Fossil Cave (5L81), formerly known as The Green Waterhole, is a cave in the Limestone Coast region of south-eastern South Australia. It is located in the gazetted locality of Tantanoola about 22 km north-west of the city of Mount Gambier, only a few metres from the Princes Highway (Route B1) between Mount Gambier and Millicent. It is popular with cave divers and is notable for being both a unique paleontological site and the "type locality" for very rare crustaceans (syncarids - Koonunga sp.) which to date have been found only in caves and Blue Lake in the Mount Gambier region.

==Description and naming==
The cave is formed in 30-million-year-old Oligocene coralline limestone. The cave is a karst sinkhole and is largely filled with water. The surface depression is about 20 m long and 10 m wide. Beneath the surface it extends to a maximum length of 70 m and a width of 30 m.
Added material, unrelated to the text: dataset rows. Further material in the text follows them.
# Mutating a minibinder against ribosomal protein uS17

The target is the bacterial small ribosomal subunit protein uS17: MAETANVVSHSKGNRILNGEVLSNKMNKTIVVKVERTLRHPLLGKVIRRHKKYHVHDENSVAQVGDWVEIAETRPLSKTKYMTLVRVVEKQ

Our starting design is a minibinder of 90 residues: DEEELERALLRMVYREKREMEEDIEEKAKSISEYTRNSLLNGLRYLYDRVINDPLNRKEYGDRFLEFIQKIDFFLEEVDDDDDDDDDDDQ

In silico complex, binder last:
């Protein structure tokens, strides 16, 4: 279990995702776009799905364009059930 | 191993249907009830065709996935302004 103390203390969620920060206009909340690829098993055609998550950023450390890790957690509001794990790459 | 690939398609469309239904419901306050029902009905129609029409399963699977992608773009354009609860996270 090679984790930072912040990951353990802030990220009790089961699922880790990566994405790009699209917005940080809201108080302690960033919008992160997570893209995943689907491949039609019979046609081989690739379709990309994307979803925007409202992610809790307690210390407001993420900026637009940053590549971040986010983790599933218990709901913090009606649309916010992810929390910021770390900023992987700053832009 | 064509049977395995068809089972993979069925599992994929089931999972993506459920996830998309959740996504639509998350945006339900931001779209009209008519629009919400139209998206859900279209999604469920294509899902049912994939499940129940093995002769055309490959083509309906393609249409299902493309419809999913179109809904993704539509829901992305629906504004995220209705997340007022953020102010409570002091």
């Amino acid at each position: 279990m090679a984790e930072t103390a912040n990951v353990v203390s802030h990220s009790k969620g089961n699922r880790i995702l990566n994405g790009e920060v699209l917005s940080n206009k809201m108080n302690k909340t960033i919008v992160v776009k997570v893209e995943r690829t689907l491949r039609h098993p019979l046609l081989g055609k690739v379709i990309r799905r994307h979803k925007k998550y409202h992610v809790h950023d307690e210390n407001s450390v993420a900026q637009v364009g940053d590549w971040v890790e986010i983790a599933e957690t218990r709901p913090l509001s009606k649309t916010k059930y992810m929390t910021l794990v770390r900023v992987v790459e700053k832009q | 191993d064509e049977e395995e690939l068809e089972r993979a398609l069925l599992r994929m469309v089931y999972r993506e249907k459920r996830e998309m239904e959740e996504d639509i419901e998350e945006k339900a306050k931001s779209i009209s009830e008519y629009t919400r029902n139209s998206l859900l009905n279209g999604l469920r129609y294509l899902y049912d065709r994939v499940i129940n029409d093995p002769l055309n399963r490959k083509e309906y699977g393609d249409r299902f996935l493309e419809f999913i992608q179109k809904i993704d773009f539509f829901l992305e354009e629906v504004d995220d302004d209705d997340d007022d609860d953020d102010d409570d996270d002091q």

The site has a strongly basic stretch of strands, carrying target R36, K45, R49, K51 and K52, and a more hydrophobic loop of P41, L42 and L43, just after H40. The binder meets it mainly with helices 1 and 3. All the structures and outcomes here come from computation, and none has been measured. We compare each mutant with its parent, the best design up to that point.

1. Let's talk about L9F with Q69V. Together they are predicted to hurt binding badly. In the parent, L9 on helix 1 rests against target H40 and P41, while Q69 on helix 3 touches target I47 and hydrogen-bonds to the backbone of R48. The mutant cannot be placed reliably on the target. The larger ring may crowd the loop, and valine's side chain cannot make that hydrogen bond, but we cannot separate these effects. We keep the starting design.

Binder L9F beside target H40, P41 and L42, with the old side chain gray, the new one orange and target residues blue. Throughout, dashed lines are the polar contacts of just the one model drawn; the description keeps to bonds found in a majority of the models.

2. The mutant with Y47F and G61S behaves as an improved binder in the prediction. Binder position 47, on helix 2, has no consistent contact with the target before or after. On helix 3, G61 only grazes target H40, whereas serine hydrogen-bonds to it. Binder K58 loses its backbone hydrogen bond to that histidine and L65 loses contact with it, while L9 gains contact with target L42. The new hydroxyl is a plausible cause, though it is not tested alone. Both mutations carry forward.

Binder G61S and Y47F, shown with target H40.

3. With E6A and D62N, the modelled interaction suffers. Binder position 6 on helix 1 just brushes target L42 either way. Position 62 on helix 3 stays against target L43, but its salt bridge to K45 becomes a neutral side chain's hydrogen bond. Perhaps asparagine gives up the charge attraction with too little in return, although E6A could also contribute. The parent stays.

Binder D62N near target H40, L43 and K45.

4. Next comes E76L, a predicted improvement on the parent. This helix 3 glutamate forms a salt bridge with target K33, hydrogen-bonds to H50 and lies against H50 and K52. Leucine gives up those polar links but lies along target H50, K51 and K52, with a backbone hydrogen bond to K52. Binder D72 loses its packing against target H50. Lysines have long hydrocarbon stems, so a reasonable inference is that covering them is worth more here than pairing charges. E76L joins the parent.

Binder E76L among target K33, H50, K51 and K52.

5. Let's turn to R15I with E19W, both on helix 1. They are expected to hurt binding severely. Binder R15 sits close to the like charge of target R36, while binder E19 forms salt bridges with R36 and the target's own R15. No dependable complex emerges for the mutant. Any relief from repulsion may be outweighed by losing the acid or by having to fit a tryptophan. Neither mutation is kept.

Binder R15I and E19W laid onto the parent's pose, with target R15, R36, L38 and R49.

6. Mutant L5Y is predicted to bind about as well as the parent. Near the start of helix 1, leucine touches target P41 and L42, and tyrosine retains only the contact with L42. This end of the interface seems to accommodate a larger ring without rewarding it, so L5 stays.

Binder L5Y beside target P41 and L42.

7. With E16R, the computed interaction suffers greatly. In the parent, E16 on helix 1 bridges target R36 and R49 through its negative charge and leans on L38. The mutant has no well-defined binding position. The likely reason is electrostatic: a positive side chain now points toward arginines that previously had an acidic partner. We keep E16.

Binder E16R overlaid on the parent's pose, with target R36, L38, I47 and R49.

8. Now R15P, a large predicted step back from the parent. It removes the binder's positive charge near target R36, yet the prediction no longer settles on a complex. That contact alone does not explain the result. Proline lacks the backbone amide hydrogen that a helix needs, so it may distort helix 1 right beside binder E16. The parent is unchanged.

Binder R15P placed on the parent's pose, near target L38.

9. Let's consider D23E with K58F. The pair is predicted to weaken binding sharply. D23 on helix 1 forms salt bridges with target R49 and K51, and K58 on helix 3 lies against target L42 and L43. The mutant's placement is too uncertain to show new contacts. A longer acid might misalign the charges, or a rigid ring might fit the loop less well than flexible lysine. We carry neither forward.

The name of the cave was changed on 23 April 1989 by the Government of South Australia from The Green Waterhole to Fossil Cave with the change being published in The South Australian Government Gazette on 4 May 1989.

==Fossils==
Since the mid-1960s, a variety of Pleistocene subfossil material of birds and mammals has been found and recovered by divers from the surface of a rockpile to a depth of about 15 m below the water surface. The probable accumulation mode was by animals drowning when they fell into the cave while attempting to use it as a source of drinking water. Dating of the subfossil remains indicated that their deposition occurred mainly between 15,000 and 40,000 years ago. As well as representing many living animals, examples of extinct species recovered from the cave include the birds Centropus colossus and Orthonyx hypsilophus, and the mammals Thylacinus cynocephalus, Thylacoleo carnifex, Propleopus oscillans, Macropus titan, Protemnodon anak, and the sthenurine kangaroos Procoptodon gilli, Procoptodon maddocki and Simosthenurus occidentalis.

==Exploration==
Fossils were first collected from the cave in 1964 followed by a further collection in 1968 and logged with the South Australian Museum. During the next two decades a number of more extensive surveying, sedimentology and bone-recovery operations were carried out by cave divers working in conjunction with palaeontologist Dr Rod Wells and researcher Cate Newton (Flinders University) and the South Australian Underwater Speleological Society (SAUSS) Inc.

The cave's submerged extent has been surveyed at least three times including by the Flinders University Underwater Club (FUUC) in 1978, Allum and Garrad in 1979 and SAUSS in 1987.

==Recreational diving==
Fossil Cave is a notable cave diving site. Access for cave diving is limited to holders of the Cave Divers Association of Australia's Advanced Cave grade.